TASK INSTRUCTIONS -
Once the line with "Student: Y52R+P106I changes" is found in the entries below, print it and each following line exactly, stopping after the line with "Tutor: Probably far less well than the"; print nothing else.

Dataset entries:
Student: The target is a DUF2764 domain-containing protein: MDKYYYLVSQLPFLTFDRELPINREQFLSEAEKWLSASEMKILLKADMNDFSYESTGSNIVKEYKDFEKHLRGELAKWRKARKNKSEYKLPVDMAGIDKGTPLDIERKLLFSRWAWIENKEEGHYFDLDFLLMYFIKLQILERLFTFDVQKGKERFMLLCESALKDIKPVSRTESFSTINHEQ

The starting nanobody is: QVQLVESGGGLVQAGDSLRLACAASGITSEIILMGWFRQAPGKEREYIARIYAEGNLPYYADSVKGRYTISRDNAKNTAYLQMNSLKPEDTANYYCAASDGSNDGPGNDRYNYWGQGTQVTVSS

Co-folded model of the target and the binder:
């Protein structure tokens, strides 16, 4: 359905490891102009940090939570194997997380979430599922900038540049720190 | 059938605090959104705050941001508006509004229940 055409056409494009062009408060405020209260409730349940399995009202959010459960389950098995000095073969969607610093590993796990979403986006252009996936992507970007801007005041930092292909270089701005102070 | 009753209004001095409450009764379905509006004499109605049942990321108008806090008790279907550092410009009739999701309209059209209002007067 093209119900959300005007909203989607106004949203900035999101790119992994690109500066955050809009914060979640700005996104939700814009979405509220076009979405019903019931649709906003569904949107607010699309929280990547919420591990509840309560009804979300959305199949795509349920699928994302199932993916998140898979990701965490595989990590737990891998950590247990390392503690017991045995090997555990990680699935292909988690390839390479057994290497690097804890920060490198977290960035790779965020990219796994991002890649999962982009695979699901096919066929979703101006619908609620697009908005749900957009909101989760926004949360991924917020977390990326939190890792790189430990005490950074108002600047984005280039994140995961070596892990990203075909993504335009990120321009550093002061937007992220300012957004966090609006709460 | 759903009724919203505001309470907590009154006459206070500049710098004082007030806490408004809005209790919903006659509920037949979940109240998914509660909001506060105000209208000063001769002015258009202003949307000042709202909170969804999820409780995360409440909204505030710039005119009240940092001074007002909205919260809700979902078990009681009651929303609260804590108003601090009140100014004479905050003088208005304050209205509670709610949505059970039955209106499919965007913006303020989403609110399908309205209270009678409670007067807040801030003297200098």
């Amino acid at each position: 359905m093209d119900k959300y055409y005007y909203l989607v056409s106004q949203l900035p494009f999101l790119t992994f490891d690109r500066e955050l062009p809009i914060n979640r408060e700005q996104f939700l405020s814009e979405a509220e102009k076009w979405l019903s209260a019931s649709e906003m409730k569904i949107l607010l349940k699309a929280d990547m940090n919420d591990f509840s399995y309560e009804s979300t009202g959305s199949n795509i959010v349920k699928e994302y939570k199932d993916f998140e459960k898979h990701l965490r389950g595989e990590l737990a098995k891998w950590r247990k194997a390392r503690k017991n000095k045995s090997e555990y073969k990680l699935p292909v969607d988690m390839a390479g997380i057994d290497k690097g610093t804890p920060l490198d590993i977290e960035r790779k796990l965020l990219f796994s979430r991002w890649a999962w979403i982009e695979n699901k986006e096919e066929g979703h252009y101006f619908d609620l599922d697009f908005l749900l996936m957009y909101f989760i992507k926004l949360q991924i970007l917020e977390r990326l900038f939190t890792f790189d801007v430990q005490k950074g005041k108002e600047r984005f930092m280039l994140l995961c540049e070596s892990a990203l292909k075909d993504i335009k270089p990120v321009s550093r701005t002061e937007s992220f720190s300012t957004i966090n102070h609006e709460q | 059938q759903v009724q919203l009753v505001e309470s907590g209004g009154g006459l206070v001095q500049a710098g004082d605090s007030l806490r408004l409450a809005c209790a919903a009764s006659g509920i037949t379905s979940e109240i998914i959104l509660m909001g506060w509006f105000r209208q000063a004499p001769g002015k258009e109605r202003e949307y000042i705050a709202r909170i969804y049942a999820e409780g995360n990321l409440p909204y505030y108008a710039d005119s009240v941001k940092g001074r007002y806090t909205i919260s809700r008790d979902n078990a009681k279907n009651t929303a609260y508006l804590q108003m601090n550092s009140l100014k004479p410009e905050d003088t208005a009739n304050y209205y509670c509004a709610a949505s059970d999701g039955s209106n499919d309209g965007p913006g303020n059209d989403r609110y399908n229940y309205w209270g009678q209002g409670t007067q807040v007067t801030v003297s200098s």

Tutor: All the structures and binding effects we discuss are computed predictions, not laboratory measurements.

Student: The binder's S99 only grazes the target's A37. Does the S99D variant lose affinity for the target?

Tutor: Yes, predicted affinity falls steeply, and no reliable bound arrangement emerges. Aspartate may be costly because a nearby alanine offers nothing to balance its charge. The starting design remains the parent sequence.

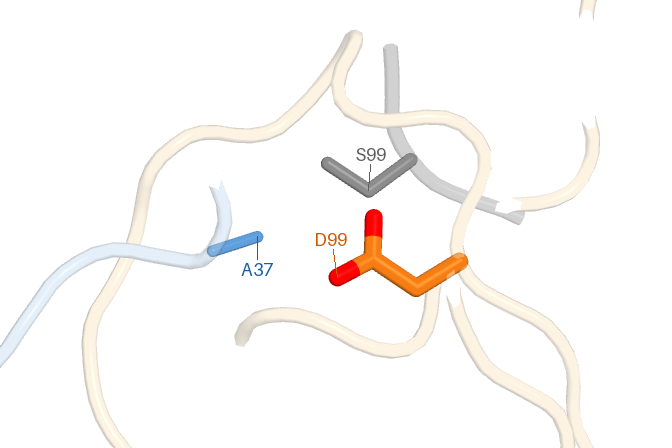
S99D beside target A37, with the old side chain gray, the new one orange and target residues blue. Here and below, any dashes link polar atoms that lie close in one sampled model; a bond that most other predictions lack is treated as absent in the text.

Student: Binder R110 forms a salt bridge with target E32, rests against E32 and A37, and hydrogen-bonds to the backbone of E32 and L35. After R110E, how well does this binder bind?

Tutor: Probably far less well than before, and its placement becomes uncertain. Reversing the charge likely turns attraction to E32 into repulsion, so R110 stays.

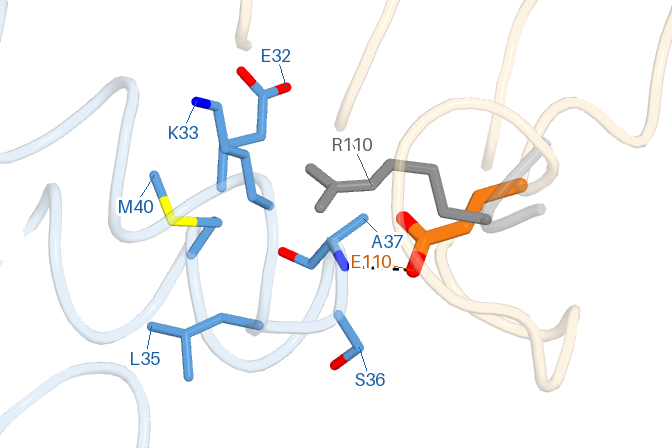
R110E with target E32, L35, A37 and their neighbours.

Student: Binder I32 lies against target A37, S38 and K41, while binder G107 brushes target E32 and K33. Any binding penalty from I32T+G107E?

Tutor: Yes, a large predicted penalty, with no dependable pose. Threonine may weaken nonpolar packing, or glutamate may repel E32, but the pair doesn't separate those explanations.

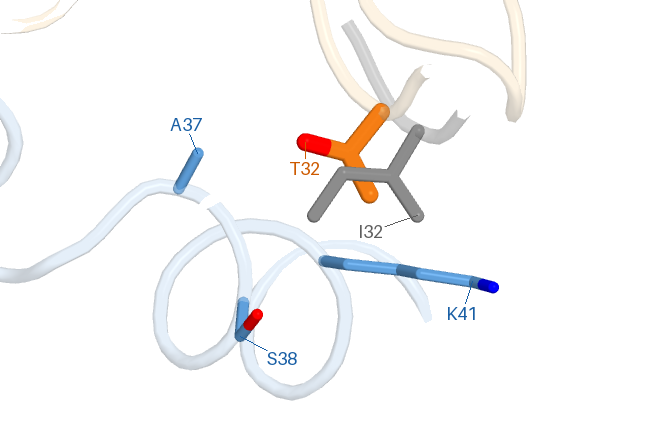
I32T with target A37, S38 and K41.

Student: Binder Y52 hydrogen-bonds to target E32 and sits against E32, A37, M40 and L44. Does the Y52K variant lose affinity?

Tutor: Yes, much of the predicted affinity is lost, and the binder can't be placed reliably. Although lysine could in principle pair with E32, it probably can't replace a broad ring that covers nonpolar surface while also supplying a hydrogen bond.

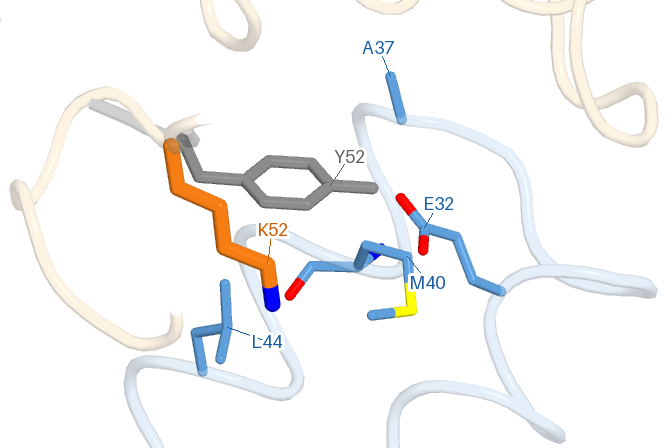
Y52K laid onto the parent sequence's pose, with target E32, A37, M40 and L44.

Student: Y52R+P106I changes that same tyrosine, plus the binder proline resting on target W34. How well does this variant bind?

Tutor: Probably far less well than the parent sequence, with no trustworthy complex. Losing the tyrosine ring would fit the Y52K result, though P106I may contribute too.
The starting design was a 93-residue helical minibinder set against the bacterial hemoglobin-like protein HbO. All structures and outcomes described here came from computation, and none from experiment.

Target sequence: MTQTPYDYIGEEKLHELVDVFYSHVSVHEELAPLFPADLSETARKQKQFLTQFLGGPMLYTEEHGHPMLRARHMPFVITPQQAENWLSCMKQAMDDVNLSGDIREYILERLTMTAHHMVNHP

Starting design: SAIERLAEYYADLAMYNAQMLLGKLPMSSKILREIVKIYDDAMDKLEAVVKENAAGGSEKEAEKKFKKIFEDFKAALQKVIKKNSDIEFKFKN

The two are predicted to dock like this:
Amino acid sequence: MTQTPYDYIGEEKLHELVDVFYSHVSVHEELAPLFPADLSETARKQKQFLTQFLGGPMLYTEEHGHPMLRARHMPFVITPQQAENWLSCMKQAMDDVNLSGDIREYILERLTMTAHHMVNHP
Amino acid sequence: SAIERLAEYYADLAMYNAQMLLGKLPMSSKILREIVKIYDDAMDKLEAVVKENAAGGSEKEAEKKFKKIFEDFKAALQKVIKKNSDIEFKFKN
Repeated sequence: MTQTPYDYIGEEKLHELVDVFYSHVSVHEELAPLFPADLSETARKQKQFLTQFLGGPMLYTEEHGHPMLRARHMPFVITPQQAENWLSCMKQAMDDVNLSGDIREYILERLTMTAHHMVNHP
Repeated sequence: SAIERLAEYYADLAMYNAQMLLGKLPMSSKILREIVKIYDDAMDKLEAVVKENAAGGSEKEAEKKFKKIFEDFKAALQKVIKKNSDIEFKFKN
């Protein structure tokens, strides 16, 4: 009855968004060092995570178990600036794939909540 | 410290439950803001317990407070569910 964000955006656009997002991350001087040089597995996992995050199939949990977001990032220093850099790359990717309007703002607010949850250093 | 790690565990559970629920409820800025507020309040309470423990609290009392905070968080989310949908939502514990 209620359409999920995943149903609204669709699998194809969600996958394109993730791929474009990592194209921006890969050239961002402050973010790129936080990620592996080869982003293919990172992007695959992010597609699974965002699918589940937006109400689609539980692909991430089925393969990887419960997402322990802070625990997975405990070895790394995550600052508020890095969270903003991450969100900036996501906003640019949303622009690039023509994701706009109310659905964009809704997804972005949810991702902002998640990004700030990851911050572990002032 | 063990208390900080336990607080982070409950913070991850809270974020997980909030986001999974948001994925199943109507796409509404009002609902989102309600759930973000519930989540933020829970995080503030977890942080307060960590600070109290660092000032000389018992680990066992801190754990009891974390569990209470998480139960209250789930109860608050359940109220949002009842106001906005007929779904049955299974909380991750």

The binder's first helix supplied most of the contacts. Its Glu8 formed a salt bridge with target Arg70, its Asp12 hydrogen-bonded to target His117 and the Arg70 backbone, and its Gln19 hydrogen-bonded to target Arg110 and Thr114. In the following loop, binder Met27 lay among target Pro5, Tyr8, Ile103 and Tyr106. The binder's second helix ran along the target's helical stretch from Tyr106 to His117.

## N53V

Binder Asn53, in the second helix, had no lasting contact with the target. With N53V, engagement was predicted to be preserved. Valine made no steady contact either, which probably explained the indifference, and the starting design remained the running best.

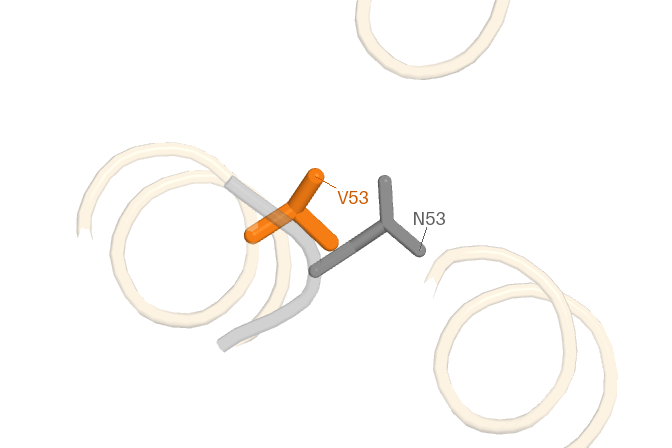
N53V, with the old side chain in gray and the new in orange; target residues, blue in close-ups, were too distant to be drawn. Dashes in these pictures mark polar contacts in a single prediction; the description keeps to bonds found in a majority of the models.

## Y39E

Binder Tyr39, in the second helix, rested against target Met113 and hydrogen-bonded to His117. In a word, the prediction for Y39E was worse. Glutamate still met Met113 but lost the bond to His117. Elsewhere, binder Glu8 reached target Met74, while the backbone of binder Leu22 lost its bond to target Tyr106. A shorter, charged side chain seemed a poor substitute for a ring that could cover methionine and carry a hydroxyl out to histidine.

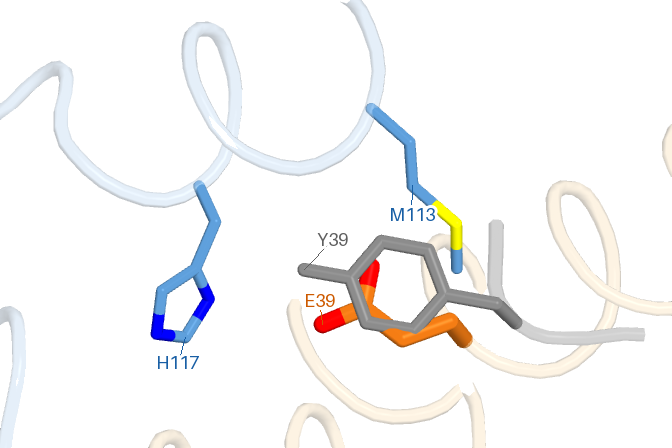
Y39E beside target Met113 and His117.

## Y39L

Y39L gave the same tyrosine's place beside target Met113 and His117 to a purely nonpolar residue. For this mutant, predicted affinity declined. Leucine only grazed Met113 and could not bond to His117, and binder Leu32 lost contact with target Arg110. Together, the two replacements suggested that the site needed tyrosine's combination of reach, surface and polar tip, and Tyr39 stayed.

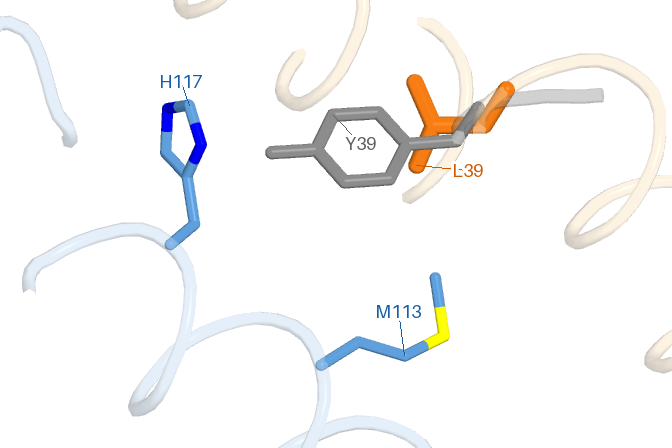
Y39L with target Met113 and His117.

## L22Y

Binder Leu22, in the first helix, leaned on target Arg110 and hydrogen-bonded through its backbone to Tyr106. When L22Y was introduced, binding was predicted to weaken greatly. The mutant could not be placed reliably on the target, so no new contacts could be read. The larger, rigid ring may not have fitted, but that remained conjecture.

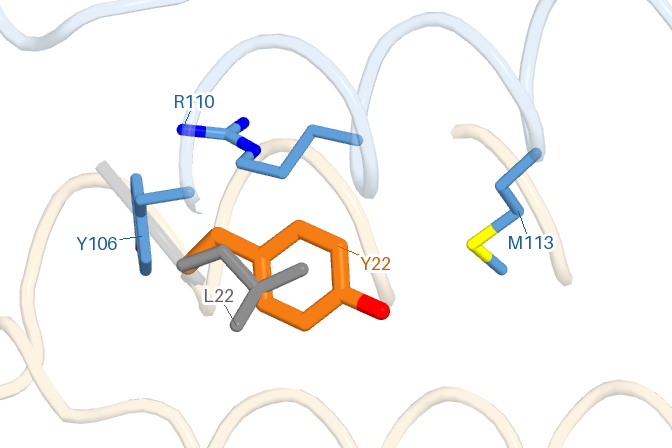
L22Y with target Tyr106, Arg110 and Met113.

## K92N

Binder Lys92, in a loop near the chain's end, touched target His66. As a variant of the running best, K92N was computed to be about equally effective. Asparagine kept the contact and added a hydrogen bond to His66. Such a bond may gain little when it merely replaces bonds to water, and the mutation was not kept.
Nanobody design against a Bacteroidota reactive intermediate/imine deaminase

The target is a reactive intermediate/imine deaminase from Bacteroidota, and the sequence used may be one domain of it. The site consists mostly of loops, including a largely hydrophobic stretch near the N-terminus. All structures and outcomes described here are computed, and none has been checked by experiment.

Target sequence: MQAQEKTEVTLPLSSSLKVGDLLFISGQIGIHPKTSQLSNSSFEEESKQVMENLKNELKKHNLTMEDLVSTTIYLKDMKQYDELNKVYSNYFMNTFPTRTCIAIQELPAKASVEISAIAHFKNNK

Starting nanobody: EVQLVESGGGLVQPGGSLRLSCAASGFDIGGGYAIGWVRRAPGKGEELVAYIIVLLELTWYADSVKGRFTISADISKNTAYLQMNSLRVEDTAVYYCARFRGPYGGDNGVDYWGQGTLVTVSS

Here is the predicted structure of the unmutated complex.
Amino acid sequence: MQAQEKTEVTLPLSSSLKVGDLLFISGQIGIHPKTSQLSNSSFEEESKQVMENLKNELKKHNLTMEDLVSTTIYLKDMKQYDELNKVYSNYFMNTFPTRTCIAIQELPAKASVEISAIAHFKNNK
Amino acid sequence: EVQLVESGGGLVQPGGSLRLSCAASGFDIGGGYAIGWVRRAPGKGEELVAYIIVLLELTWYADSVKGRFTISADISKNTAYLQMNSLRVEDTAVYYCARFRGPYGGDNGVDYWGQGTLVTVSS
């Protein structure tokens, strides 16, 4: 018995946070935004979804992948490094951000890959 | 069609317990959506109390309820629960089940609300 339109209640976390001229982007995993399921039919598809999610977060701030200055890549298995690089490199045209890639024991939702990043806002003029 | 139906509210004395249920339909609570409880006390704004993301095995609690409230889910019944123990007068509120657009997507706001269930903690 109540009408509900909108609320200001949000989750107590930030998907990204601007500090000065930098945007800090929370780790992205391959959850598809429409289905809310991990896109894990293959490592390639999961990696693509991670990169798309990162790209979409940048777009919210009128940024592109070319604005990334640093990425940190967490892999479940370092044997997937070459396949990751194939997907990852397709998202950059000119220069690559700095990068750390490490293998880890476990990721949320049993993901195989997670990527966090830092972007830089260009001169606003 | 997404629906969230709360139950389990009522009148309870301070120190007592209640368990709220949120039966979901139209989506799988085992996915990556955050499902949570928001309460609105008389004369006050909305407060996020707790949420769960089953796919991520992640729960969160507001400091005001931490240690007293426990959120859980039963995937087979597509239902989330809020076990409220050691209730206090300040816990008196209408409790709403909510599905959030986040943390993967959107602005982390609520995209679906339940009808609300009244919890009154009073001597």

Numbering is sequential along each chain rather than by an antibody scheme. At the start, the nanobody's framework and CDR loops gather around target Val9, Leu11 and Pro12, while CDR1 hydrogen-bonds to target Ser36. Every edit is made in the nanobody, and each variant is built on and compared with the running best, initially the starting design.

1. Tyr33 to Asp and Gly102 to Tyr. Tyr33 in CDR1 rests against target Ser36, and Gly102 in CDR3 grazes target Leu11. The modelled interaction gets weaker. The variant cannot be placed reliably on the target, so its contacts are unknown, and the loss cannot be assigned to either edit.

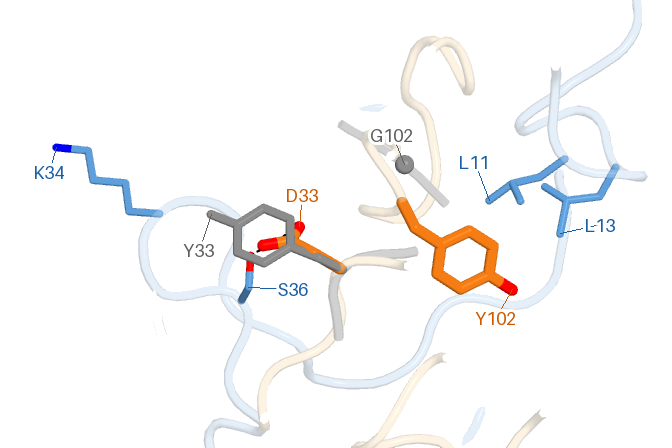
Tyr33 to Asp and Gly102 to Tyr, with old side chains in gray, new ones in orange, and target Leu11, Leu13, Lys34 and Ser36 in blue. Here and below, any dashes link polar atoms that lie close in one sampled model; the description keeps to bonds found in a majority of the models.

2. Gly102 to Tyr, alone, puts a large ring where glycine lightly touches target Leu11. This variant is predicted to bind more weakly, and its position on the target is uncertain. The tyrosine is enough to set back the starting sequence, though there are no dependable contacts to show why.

RESPONSE -
Student: Y52R+P106I changes that same tyrosine, plus the binder proline resting on target W34. How well does this variant bind?

Tutor: Probably far less well than the parent sequence, with no trustworthy complex. Losing the tyrosine ring would fit the Y52K result, though P106I may contribute too.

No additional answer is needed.